L'article 2 vise à élargir le référé « anti-manipulation de l'information » à l'ensemble des élections politiques. L'article L. 163-2 du code électoral, créé par la loi n° 2018-1202 du 22 décembre 2018 relative à la lutte contre la manipulation de l'information, instaure d'ores et déjà une action en référé permettant le prononcé de mesures à l'égard des tiers tels que les hébergeurs, plateformes et fournisseurs d'accès à internet de nature à faire cesser « de fausses informations de nature à porter gravement atteinte à l'honnêteté de l'information ou à altérer la sincérité du scrutin à venir », à l'instar du déréférencement du site ou du retrait des contenus.

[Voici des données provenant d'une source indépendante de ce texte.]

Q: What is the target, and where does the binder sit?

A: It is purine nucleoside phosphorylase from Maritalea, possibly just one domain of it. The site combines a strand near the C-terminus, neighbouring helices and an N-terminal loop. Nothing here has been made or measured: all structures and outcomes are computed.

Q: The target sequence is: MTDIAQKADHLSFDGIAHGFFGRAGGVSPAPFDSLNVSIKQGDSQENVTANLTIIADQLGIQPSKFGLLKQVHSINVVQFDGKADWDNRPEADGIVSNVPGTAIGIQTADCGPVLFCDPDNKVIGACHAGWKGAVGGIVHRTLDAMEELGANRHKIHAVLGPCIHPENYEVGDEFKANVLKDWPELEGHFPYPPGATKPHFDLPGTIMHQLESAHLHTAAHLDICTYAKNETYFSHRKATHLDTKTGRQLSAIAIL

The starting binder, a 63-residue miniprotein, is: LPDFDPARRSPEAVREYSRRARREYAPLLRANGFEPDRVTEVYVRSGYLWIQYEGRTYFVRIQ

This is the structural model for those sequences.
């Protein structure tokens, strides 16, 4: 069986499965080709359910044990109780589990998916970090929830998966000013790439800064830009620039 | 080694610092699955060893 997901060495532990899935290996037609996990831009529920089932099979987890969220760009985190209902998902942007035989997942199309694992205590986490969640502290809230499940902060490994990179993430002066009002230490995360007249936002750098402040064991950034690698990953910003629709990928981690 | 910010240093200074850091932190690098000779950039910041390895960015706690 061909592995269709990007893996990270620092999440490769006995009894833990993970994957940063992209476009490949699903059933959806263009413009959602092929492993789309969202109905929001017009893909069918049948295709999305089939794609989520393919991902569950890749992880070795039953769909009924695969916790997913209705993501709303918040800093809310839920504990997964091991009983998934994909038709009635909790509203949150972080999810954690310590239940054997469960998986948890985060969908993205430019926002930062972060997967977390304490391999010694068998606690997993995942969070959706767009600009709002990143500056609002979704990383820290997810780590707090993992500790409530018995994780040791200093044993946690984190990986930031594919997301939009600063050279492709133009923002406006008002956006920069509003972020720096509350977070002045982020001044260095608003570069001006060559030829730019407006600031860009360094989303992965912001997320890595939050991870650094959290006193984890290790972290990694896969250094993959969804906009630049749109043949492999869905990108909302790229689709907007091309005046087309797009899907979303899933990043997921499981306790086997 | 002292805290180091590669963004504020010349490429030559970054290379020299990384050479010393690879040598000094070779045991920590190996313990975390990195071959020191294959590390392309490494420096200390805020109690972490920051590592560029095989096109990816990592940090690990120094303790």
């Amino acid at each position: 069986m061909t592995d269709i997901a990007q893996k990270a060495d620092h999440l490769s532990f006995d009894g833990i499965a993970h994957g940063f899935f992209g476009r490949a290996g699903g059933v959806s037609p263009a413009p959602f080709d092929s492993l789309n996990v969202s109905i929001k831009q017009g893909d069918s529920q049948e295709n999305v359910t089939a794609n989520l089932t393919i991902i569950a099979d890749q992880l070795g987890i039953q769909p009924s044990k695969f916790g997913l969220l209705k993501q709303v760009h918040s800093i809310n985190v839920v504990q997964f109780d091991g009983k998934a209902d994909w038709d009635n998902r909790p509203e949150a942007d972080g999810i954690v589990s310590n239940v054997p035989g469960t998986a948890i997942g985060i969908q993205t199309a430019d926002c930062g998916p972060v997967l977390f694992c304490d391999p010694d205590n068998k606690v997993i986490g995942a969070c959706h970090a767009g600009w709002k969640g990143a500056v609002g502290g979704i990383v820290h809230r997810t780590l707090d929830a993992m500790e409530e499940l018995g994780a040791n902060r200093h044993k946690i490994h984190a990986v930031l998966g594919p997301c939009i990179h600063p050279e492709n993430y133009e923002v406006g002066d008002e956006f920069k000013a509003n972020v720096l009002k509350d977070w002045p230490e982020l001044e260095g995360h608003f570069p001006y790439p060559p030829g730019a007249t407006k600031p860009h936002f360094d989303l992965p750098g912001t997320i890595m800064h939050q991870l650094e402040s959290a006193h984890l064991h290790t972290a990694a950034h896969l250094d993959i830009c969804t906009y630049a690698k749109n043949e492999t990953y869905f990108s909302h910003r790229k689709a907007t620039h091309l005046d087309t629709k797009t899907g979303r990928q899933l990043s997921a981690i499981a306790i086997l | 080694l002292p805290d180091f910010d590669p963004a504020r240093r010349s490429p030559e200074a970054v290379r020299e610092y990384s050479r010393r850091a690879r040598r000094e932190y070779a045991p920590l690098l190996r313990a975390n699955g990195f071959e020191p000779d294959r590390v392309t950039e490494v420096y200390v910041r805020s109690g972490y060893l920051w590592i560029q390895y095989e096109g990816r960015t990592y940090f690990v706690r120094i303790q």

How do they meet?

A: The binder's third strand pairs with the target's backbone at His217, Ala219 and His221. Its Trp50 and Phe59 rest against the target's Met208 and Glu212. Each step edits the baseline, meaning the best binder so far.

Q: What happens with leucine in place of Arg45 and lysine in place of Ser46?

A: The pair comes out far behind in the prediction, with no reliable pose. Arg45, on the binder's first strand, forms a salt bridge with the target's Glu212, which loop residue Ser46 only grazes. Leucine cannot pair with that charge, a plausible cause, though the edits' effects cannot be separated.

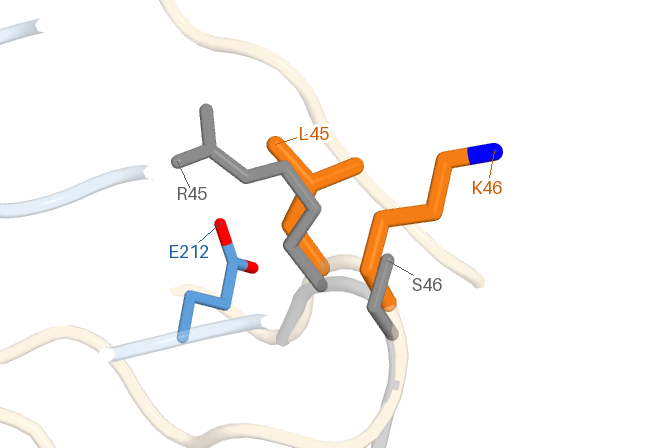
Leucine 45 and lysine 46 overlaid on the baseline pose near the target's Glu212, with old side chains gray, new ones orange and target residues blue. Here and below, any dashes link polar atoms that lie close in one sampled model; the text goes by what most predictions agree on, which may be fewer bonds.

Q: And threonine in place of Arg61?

Une compétence exclusive a été donnée à cette fin au tribunal judiciaire de Paris, qui se prononce dans un délai de quarante-huit heures à compter de la saisine.

Cet article s'applique actuellement aux élections suivantes : élection du Président de la République, élections législatives, sénatoriales, européennes et opérations référendaires.

Il est proposé d'élargir le référé de l'actuel article L. 163-2 du code électoral à l'ensemble des élections. L'objet de l'article 2 est la création d'un article L. 48-3 au sein du titre Ier du livre Ier du code électoral permettant de rendre ce référé applicable aux opérations référendaires et aux élections suivantes : l'élection du Président de la République, les élections européennes, législatives, départementales, métropolitaines de Lyon, municipales et communautaires, sénatoriales, régionales, des conseillers aux assemblées de Corse, de Guyane, de Martinique et de Mayotte, des conseillers territoriaux de Saint-Barthélemy, de Saint-Martin et de Saint-Pierre-et-Miquelon, des membres de l'assemblée territoriale des îles Wallis-et-Futuna, des membres de l'assemblée de la Polynésie française et des membres du congrès et des assemblées de province de la Nouvelle-Calédonie. Subséquemment, il abroge l'article L. 163-2 du code électoral.

L'article 3 vise à renforcer la pénalisation de la diffusion de fausses informations en contexte électoral. L'article L. 97 du code électoral prévoit déjà une peine d'emprisonnement d'un an ainsi qu'une amende de 15 000 euros pour les instigateurs de manoeuvres frauduleuses, tels que des fausses informations, celles-ci ayant pour conséquence de détourner des suffrages ou d'accroître l'abstention au vote.

L'objectif de l'article 3 est d'aggraver les peines afférentes à ces infractions afin de dissuader les acteurs malveillants et renforcer la réponse apportée à leurs éventuels actes portant atteinte à la sincérité des élections. Il réhausse donc la pénalisation des infractions exposées à l'article L. 97 du code électoral à trois ans d'emprisonnement et 45 000 euros d'amende. Afin de réagir en cas de survenance d'ingérences étrangères, l'article ajoute également à l'article 411-12 du code pénal le renvoi à l'article L. 97 du code électoral, permettant de porter à six ans le maximum de la peine privative de liberté en cas d'infraction commise « dans le but de servir les intérêts d'une puissance étrangère ou d'une entreprise ou d'une organisation étrangère ou sous contrôle étranger ».